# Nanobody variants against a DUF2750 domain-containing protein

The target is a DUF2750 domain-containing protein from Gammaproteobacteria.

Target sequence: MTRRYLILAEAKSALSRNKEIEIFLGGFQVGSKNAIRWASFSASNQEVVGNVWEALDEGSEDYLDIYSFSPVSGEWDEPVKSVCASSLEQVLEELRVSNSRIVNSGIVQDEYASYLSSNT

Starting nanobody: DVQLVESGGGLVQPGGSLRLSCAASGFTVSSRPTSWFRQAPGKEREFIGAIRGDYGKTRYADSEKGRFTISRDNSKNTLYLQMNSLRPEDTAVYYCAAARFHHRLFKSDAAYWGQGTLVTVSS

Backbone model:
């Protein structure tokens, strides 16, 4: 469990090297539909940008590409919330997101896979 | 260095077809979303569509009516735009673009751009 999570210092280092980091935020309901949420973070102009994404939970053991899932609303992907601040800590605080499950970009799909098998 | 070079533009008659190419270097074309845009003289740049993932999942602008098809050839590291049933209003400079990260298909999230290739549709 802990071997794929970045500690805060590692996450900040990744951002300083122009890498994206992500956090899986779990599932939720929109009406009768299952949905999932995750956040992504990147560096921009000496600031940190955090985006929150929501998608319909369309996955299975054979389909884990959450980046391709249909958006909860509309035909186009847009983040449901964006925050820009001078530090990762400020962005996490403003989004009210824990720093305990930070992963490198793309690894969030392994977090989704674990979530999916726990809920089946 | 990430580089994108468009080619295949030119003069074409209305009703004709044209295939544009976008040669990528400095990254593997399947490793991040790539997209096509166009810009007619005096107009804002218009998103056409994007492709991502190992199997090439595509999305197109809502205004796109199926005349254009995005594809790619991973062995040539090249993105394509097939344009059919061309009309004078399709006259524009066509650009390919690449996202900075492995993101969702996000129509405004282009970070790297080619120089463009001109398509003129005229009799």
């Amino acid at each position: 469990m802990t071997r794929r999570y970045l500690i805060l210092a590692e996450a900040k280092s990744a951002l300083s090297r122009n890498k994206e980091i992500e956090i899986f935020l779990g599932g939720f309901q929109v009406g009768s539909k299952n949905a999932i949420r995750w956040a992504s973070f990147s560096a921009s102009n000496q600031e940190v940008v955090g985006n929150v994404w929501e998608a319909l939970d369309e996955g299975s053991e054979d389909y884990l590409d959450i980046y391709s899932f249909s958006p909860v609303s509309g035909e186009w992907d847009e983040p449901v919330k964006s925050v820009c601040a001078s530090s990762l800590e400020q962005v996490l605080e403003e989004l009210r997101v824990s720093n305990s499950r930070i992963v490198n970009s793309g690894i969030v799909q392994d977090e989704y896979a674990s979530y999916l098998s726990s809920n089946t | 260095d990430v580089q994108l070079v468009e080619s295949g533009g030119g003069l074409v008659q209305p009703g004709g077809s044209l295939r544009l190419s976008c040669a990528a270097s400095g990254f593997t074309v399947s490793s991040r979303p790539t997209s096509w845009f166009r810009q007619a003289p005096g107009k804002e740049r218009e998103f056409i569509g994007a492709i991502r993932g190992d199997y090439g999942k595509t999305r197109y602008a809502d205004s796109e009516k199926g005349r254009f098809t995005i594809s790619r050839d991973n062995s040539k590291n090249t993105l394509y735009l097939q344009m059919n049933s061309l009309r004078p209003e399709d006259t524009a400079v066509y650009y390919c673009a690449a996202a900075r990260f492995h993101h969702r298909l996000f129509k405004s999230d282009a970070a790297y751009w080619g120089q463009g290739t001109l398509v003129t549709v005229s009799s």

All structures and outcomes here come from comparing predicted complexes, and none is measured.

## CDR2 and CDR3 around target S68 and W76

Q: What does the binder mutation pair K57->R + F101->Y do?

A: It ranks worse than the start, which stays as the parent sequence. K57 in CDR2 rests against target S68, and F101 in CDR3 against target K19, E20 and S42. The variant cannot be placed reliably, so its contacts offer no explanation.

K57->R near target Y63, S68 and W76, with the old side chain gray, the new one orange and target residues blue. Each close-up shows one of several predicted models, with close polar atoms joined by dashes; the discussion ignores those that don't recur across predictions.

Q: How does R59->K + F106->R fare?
※ ※ ※
Nothing in the records may be left out; transcribe all of them exactly.

RESPONSE FOR THIS EXERCISE
# Nanobody variants against a DUF2750 domain-containing protein

The target is a DUF2750 domain-containing protein from Gammaproteobacteria.

Target sequence: MTRRYLILAEAKSALSRNKEIEIFLGGFQVGSKNAIRWASFSASNQEVVGNVWEALDEGSEDYLDIYSFSPVSGEWDEPVKSVCASSLEQVLEELRVSNSRIVNSGIVQDEYASYLSSNT

Starting nanobody: DVQLVESGGGLVQPGGSLRLSCAASGFTVSSRPTSWFRQAPGKEREFIGAIRGDYGKTRYADSEKGRFTISRDNSKNTLYLQMNSLRPEDTAVYYCAAARFHHRLFKSDAAYWGQGTLVTVSS

Backbone model:
């Protein structure tokens, strides 16, 4: 469990090297539909940008590409919330997101896979 | 260095077809979303569509009516735009673009751009 999570210092280092980091935020309901949420973070102009994404939970053991899932609303992907601040800590605080499950970009799909098998 | 070079533009008659190419270097074309845009003289740049993932999942602008098809050839590291049933209003400079990260298909999230290739549709 802990071997794929970045500690805060590692996450900040990744951002300083122009890498994206992500956090899986779990599932939720929109009406009768299952949905999932995750956040992504990147560096921009000496600031940190955090985006929150929501998608319909369309996955299975054979389909884990959450980046391709249909958006909860509309035909186009847009983040449901964006925050820009001078530090990762400020962005996490403003989004009210824990720093305990930070992963490198793309690894969030392994977090989704674990979530999916726990809920089946 | 990430580089994108468009080619295949030119003069074409209305009703004709044209295939544009976008040669990528400095990254593997399947490793991040790539997209096509166009810009007619005096107009804002218009998103056409994007492709991502190992199997090439595509999305197109809502205004796109199926005349254009995005594809790619991973062995040539090249993105394509097939344009059919061309009309004078399709006259524009066509650009390919690449996202900075492995993101969702996000129509405004282009970070790297080619120089463009001109398509003129005229009799």
């Amino acid at each position: 469990m802990t071997r794929r999570y970045l500690i805060l210092a590692e996450a900040k280092s990744a951002l300083s090297r122009n890498k994206e980091i992500e956090i899986f935020l779990g599932g939720f309901q929109v009406g009768s539909k299952n949905a999932i949420r995750w956040a992504s973070f990147s560096a921009s102009n000496q600031e940190v940008v955090g985006n929150v994404w929501e998608a319909l939970d369309e996955g299975s053991e054979d389909y884990l590409d959450i980046y391709s899932f249909s958006p909860v609303s509309g035909e186009w992907d847009e983040p449901v919330k964006s925050v820009c601040a001078s530090s990762l800590e400020q962005v996490l605080e403003e989004l009210r997101v824990s720093n305990s499950r930070i992963v490198n970009s793309g690894i969030v799909q392994d977090e989704y896979a674990s979530y999916l098998s726990s809920n089946t | 260095d990430v580089q994108l070079v468009e080619s295949g533009g030119g003069l074409v008659q209305p009703g004709g077809s044209l295939r544009l190419s976008c040669a990528a270097s400095g990254f593997t074309v399947s490793s991040r979303p790539t997209s096509w845009f166009r810009q007619a003289p005096g107009k804002e740049r218009e998103f056409i569509g994007a492709i991502r993932g190992d199997y090439g999942k595509t999305r197109y602008a809502d205004s796109e009516k199926g005349r254009f098809t995005i594809s790619r050839d991973n062995s040539k590291n090249t993105l394509y735009l097939q344009m059919n049933s061309l009309r004078p209003e399709d006259t524009a400079v066509y650009y390919c673009a690449a996202a900075r990260f492995h993101h969702r298909l996000f129509k405004s999230d282009a970070a790297y751009w080619g120089q463009g290739t001109l398509v003129t549709v005229s009799s």

All structures and outcomes here come from comparing predicted complexes, and none is measured.

## CDR2 and CDR3 around target S68 and W76

Q: What does the binder mutation pair K57->R + F101->Y do?

A: It ranks worse than the start, which stays as the parent sequence. K57 in CDR2 rests against target S68, and F101 in CDR3 against target K19, E20 and S42. The variant cannot be placed reliably, so its contacts offer no explanation.

K57->R near target Y63, S68 and W76, with the old side chain gray, the new one orange and target residues blue. Each close-up shows one of several predicted models, with close polar atoms joined by dashes; the discussion ignores those that don't recur across predictions.

Q: How does R59->K + F106->R fare?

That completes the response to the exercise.